What is a tracheostomy?
A tracheostomy (tray-kee-OS-tuh-me) is an opening cut into the windpipe, or trachea. It is used as an airway for breathing. After the opening is made, a small tube is inserted to let air in, and to attach a breathing machine (mechanical ventilator) if needed. Mucus can more easily be coughed up and out or removed with a suction catheter.
Why would someone need a tracheostomy?
Some reasons a person may need a tracheostomy include:
- having a breathing tube (endotracheal [end-o-TRAK-eall] tube) and having a hard time breathing without a machine that helps a patient to breathe (a ventilator)

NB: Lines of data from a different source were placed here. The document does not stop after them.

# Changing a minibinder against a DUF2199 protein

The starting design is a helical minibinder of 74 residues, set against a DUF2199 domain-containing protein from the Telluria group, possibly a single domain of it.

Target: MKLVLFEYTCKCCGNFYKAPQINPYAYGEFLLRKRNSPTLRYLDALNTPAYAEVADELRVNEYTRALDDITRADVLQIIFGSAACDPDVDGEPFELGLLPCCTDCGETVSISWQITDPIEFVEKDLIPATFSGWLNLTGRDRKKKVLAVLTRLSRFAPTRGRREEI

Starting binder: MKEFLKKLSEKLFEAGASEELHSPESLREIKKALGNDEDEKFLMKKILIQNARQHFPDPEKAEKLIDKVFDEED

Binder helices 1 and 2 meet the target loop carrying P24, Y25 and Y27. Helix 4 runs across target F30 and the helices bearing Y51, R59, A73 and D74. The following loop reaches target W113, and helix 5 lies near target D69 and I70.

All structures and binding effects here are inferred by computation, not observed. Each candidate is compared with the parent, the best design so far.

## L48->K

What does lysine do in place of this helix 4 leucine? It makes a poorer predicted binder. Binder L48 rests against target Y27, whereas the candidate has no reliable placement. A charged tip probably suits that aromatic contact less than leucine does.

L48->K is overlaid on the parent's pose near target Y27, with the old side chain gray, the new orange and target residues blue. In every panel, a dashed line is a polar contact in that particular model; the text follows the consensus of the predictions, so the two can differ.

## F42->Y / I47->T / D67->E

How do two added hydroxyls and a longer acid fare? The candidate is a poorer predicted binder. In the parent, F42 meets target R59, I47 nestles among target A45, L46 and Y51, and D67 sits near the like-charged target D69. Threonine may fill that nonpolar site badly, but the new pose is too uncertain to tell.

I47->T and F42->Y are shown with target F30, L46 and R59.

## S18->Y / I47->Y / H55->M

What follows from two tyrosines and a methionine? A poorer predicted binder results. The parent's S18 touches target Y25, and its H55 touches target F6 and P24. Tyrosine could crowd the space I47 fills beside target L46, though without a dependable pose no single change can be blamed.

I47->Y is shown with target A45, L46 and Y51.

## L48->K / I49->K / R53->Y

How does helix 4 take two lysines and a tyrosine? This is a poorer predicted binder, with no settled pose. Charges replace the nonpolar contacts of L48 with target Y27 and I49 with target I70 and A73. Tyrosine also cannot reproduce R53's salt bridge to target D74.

- having mucus in the lungs and not being able to cough strongly enough to remove it
- an allergic reaction that has made the airway swell and possibly close
- surgery of the head or neck
How is a tracheostomy better than an endotracheal tube?
Advantages of the tracheostomy include:
- more comfort
- easier cleaning of the mouth and face
- may allow swallowing and the ability to eat and drink
- may allow speech with the help of a speaking device
- may help weaning from the ventilator
- may reduce swelling in the airway and mouth caused by having an endo-tracheal tube in place for a long time
How long is an endotracheal tube left in place?
How long depends on the patient’s condition. Doctors generally wait 7 to 14 days before considering a tracheostomy.
Who will perform the tracheostomy?
A doctor will perform this surgery in the operating room or at the bedside in the intensive care unit.
What happens when the patient doesn’t need the ventilator to breathe anymore?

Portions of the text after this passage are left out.